Although men and women experience different types of infidelity differently, they are roughly equally ready to forgive their partner. And the new knowledge shows that the degree of forgiveness is not related to the type of infidelity.

“We are surprised that the differences between the sexes were not greater. The mechanisms underlying forgiveness are more or less identical between the sexes,” says Professor Leif Edward Ottesen Kennair of the Institute of Psychology at the Norwegian University of Science and Technology Technology (NTNU).

He co-authored a new article in the Journal of Relationships Research. The article looks at infidelity and the mechanisms behind forgiveness.

A research group at NTNU recruited 92 couples for the study. These couples independently completed a questionnaire about problems described in hypothetical scenarios in which the partner had been unfaithful in various ways.

One scenario describes how the partner has sex with another person but does not fall in love.

In the other scenario, the partner falls in love with another person but does not have sex.

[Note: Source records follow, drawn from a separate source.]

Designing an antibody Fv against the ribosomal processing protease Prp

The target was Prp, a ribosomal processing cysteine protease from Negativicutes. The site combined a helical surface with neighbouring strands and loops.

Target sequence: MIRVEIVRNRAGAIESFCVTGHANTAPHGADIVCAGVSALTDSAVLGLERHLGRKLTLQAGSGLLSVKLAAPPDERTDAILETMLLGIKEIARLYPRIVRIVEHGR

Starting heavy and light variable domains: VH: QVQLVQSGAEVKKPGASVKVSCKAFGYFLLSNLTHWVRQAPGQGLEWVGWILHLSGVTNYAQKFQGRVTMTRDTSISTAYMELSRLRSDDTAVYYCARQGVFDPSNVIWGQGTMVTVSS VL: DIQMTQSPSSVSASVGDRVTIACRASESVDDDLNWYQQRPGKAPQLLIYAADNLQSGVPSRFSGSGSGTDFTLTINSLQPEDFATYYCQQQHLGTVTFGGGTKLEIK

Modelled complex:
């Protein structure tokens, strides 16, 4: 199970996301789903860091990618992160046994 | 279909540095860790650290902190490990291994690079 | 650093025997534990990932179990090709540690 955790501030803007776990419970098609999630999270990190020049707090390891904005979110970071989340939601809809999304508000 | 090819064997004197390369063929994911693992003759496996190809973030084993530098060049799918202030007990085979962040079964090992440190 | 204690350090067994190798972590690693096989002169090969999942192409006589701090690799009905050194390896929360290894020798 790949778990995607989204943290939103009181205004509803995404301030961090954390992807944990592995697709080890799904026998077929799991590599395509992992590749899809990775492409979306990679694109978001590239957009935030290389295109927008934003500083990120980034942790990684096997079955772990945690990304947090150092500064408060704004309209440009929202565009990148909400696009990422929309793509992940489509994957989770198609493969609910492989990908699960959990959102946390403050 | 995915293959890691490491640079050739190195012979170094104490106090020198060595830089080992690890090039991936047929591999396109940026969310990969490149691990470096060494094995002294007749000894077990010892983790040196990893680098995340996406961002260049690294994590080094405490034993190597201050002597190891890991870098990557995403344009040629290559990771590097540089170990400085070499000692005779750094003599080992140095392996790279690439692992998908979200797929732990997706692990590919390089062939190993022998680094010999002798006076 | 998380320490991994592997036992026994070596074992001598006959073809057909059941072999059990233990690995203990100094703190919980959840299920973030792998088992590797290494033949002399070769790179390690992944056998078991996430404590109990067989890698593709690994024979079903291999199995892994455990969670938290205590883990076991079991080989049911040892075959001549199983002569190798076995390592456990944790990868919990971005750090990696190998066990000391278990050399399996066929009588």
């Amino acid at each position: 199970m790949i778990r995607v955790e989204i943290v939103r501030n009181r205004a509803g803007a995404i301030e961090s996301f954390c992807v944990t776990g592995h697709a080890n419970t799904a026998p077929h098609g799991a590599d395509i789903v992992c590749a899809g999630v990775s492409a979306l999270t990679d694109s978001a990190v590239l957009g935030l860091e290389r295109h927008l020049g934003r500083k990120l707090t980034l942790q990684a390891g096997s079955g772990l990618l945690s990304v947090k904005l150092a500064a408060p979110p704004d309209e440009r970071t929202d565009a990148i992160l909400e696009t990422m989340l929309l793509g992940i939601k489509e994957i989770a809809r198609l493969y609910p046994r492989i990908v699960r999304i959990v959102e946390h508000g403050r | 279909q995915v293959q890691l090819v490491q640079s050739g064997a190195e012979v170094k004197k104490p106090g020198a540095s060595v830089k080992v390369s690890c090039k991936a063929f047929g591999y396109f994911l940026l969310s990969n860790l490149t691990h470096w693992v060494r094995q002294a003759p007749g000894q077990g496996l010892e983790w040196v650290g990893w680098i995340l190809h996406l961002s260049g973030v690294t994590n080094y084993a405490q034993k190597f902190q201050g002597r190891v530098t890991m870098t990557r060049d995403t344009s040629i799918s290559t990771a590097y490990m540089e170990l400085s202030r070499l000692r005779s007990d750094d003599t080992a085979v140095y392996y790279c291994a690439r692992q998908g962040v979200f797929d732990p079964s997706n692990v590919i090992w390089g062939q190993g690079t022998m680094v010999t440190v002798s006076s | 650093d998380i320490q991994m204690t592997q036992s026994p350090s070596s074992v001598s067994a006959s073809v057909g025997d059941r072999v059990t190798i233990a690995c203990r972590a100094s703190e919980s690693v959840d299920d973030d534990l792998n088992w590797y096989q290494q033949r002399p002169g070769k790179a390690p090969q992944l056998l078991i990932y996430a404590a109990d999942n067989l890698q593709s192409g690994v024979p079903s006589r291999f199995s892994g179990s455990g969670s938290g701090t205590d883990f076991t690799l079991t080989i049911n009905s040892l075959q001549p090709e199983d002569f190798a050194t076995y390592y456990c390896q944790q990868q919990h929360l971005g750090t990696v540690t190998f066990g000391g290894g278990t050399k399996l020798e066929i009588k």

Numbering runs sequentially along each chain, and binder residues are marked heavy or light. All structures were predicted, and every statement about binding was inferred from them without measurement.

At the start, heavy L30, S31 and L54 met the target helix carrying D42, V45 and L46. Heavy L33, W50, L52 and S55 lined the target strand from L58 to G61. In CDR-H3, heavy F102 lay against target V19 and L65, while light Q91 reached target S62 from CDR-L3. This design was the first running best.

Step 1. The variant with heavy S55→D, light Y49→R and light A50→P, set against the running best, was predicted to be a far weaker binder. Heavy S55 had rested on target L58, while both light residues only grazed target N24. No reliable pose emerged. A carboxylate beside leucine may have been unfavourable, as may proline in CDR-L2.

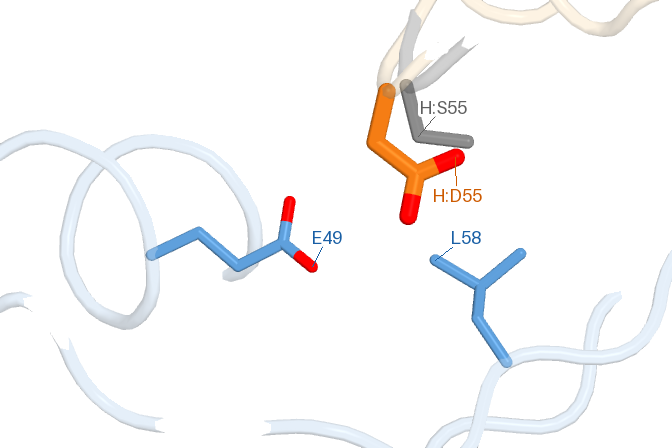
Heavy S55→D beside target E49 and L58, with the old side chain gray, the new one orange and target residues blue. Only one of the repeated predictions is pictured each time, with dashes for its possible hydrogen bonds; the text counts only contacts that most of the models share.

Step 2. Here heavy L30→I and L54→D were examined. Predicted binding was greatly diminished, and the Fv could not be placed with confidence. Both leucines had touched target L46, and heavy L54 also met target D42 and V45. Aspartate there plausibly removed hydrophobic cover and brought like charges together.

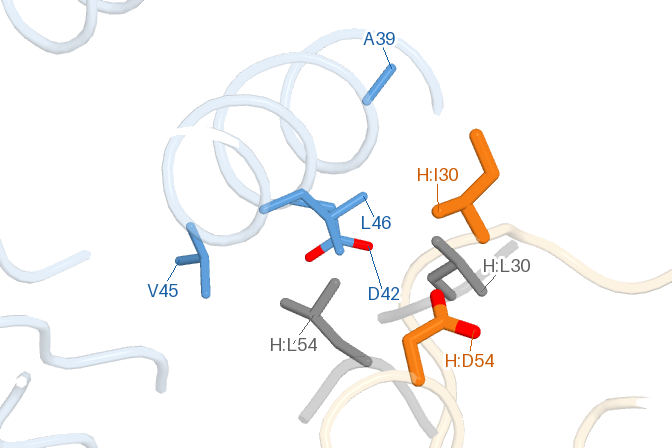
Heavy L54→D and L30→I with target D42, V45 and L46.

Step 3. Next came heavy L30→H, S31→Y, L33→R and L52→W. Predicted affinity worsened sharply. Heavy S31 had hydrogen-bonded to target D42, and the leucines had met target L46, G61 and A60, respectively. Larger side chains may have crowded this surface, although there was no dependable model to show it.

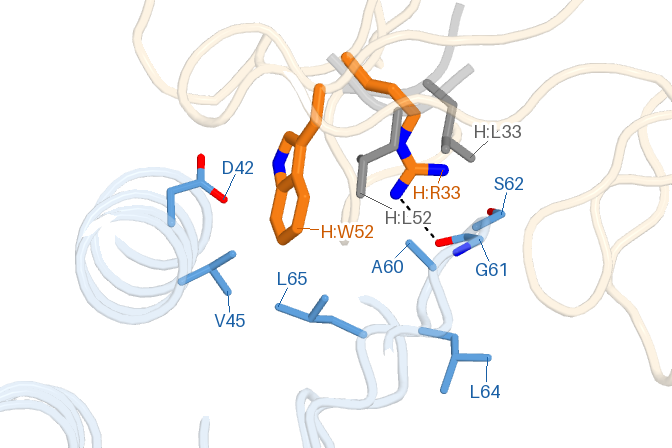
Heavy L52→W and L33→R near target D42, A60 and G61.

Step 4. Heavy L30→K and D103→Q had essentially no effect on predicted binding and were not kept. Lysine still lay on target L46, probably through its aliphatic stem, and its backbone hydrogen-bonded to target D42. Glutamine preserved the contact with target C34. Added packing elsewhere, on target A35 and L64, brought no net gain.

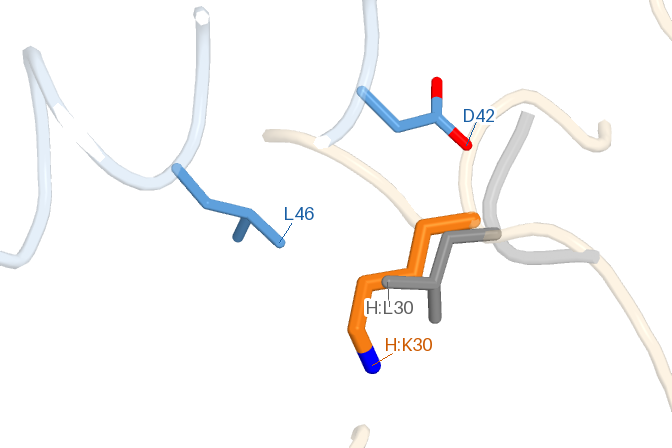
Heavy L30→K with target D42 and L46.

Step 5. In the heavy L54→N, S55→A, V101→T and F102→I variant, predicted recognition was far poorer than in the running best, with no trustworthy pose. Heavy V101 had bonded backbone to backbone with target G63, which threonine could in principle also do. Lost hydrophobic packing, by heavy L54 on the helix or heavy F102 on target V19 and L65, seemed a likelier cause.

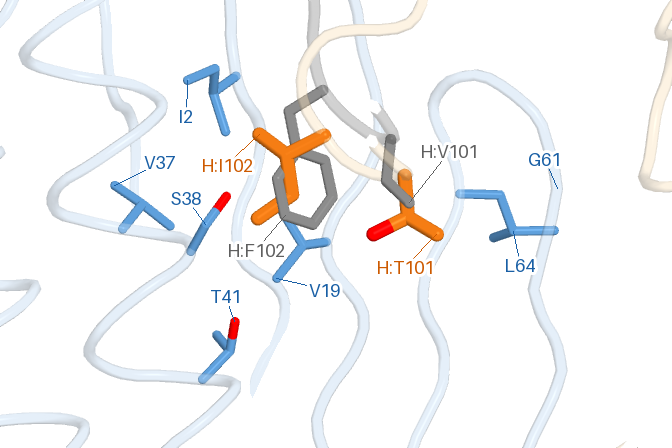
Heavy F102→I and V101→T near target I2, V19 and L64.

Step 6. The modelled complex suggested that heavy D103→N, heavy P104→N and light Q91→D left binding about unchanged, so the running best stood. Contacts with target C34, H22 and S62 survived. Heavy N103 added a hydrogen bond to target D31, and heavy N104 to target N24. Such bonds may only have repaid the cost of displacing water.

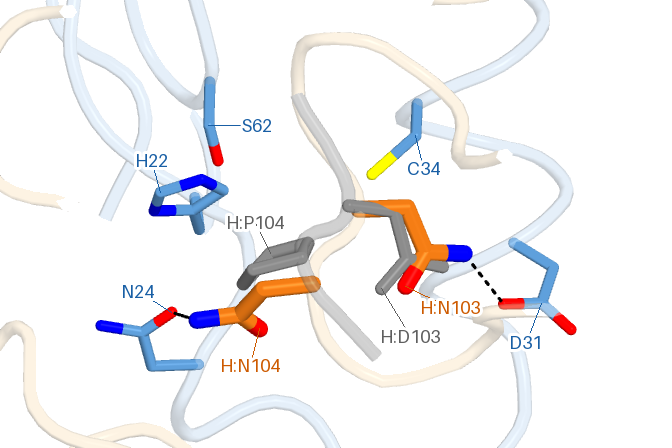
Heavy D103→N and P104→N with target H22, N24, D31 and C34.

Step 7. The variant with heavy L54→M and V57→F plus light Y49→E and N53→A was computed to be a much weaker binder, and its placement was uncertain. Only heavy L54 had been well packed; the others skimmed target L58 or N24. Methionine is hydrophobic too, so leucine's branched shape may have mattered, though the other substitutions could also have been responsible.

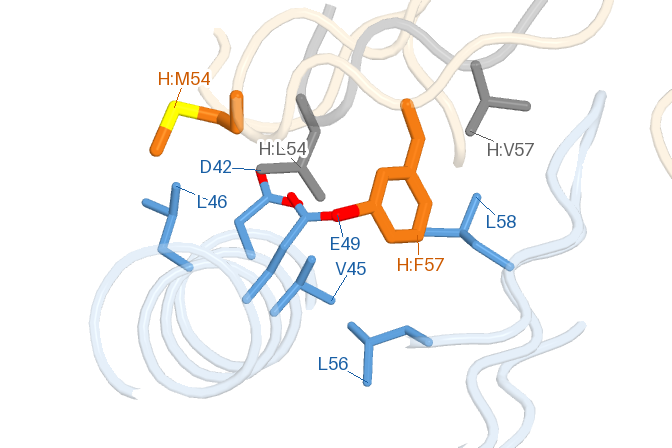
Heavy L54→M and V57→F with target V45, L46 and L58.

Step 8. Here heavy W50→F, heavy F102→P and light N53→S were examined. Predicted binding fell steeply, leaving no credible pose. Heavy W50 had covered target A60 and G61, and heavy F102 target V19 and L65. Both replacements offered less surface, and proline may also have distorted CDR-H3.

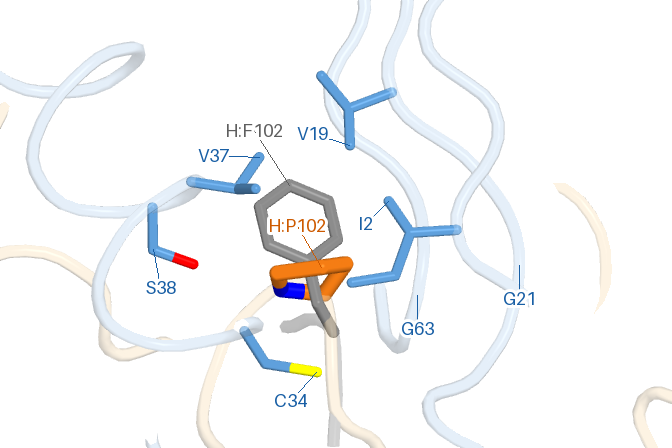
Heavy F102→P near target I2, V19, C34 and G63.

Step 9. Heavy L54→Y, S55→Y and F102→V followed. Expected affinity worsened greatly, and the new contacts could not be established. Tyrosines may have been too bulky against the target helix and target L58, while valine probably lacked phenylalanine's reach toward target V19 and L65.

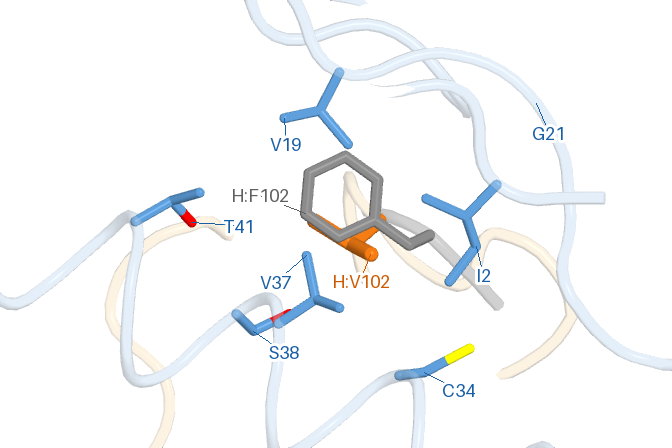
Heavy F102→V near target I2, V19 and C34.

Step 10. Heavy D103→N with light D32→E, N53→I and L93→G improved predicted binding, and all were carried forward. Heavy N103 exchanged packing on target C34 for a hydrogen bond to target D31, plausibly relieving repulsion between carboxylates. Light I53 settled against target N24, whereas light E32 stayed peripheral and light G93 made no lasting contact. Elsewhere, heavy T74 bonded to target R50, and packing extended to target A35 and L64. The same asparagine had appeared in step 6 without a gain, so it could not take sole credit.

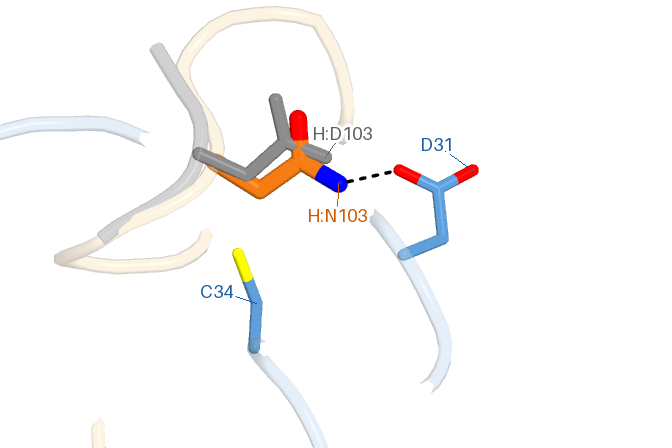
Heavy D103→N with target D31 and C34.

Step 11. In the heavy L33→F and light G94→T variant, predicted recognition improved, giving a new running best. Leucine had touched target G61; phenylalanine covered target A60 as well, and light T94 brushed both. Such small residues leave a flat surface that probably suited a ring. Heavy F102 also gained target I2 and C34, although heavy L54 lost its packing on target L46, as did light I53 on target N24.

How willing are people to forgive their partner? It turns out that both men and women process their partner’s infidelity almost identically.

Most people, regardless of gender or type of infidelity, find it unlikely that they will forgive their partner’s infidelity.

“Whether the couple breaks up or not depends primarily on how threatening the relationship is, which they perceive as infidelity,” says lead author Trond Viggo Grøntvedt, a postdoctoral fellow at the Institute of Psychology.

The more threatening the infidelity feels, the worse it is for the relationship.

Whether partners believe that the relationship can continue also depends on how willing they are to forgive each other, especially to avoid distancing themselves from their partner.

Of course, there are also great individual differences within each gender. People react differently to infidelity depending on their personality and circumstances.

“Many people may think that couples who have a strong relationship are more tolerant of infidelity, but that was not indicated in our study,” says Professor Mons Bendixen of the NTNU’s Department of Psychology.

Another aspect plays a role in emotional infidelity in which no sex has taken place. To what extent can the unfaithful partner be held responsible for what happened?

If you willingly have sex with another person, it doesn’t matter whether you feel like it’s your fault.

“The level of guilt attributed to the partner was related to forgiveness,” says Bendixen.

The relationship is at greater risk when the partner bears much of the responsibility for getting into an intimate relationship with someone else.

“The guilt factor doesn’t come into play when the partner is physically unfaithful,” says Grøntvedt.

If you are voluntarily having sex with someone other than your partner, it is more or less irrelevant whether you think it was mainly your fault or not. Possible forgiveness does not depend on accepting guilt.